— Assigned task —
Copy, from the entries below, each line in which the string "that" appears.

— Material shown —
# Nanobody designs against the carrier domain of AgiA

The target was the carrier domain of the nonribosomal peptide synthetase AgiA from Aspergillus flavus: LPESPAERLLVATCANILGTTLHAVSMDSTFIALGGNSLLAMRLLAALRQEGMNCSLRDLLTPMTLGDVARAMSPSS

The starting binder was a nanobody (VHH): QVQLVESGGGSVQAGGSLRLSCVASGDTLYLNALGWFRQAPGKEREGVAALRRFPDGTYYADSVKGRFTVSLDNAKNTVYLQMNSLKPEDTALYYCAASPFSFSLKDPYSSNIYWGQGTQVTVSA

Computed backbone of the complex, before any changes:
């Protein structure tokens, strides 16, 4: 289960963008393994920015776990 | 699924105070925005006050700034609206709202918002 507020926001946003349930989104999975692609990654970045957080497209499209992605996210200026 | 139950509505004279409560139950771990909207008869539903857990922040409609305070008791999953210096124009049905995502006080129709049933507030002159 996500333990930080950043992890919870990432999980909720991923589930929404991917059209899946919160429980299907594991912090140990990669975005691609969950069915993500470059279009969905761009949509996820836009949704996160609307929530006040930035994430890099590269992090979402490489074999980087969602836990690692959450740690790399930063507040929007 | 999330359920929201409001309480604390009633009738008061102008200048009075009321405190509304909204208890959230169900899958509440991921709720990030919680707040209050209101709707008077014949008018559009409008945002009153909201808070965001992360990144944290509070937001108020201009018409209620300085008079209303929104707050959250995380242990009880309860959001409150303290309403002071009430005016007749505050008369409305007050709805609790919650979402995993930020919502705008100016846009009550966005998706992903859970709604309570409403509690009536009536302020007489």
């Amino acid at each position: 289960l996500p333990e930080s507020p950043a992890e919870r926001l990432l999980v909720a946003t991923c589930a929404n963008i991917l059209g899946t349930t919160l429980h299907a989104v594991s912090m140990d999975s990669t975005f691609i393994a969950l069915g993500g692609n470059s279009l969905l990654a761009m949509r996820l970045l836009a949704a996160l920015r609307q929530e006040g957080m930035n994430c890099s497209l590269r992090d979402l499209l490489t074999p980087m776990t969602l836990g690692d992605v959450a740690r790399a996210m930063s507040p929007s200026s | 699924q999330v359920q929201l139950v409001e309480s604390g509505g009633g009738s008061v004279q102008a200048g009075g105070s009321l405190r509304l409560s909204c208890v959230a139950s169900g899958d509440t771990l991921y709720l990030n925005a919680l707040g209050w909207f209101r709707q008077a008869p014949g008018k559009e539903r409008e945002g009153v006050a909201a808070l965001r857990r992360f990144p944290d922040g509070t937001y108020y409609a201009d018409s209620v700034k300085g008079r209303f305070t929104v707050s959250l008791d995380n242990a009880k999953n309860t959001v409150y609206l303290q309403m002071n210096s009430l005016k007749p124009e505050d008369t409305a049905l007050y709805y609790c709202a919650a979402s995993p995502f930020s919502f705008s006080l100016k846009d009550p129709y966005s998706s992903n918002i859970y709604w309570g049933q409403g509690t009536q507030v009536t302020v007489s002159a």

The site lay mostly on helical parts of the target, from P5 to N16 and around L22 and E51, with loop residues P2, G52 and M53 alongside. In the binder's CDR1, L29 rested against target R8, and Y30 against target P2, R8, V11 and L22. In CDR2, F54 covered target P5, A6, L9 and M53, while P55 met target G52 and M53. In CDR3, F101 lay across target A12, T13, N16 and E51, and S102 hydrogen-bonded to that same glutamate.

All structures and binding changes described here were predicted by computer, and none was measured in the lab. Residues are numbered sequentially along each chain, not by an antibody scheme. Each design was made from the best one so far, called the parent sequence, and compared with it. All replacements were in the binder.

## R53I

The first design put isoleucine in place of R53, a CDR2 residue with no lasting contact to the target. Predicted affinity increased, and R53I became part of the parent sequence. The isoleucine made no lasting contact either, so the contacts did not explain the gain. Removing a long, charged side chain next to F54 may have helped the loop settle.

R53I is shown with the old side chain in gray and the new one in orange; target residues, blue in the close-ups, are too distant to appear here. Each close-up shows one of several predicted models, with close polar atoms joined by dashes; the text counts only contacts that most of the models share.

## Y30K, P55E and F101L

— Response area —
The site lay mostly on helical parts of the target, from P5 to N16 and around L22 and E51, with loop residues P2, G52 and M53 alongside. In the binder's CDR1, L29 rested against target R8, and Y30 against target P2, R8, V11 and L22. In CDR2, F54 covered target P5, A6, L9 and M53, while P55 met target G52 and M53. In CDR3, F101 lay across target A12, T13, N16 and E51, and S102 hydrogen-bonded to that same glutamate.
R53I is shown with the old side chain in gray and the new one in orange; target residues, blue in the close-ups, are too distant to appear here. Each close-up shows one of several predicted models, with close polar atoms joined by dashes; the text counts only contacts that most of the models share.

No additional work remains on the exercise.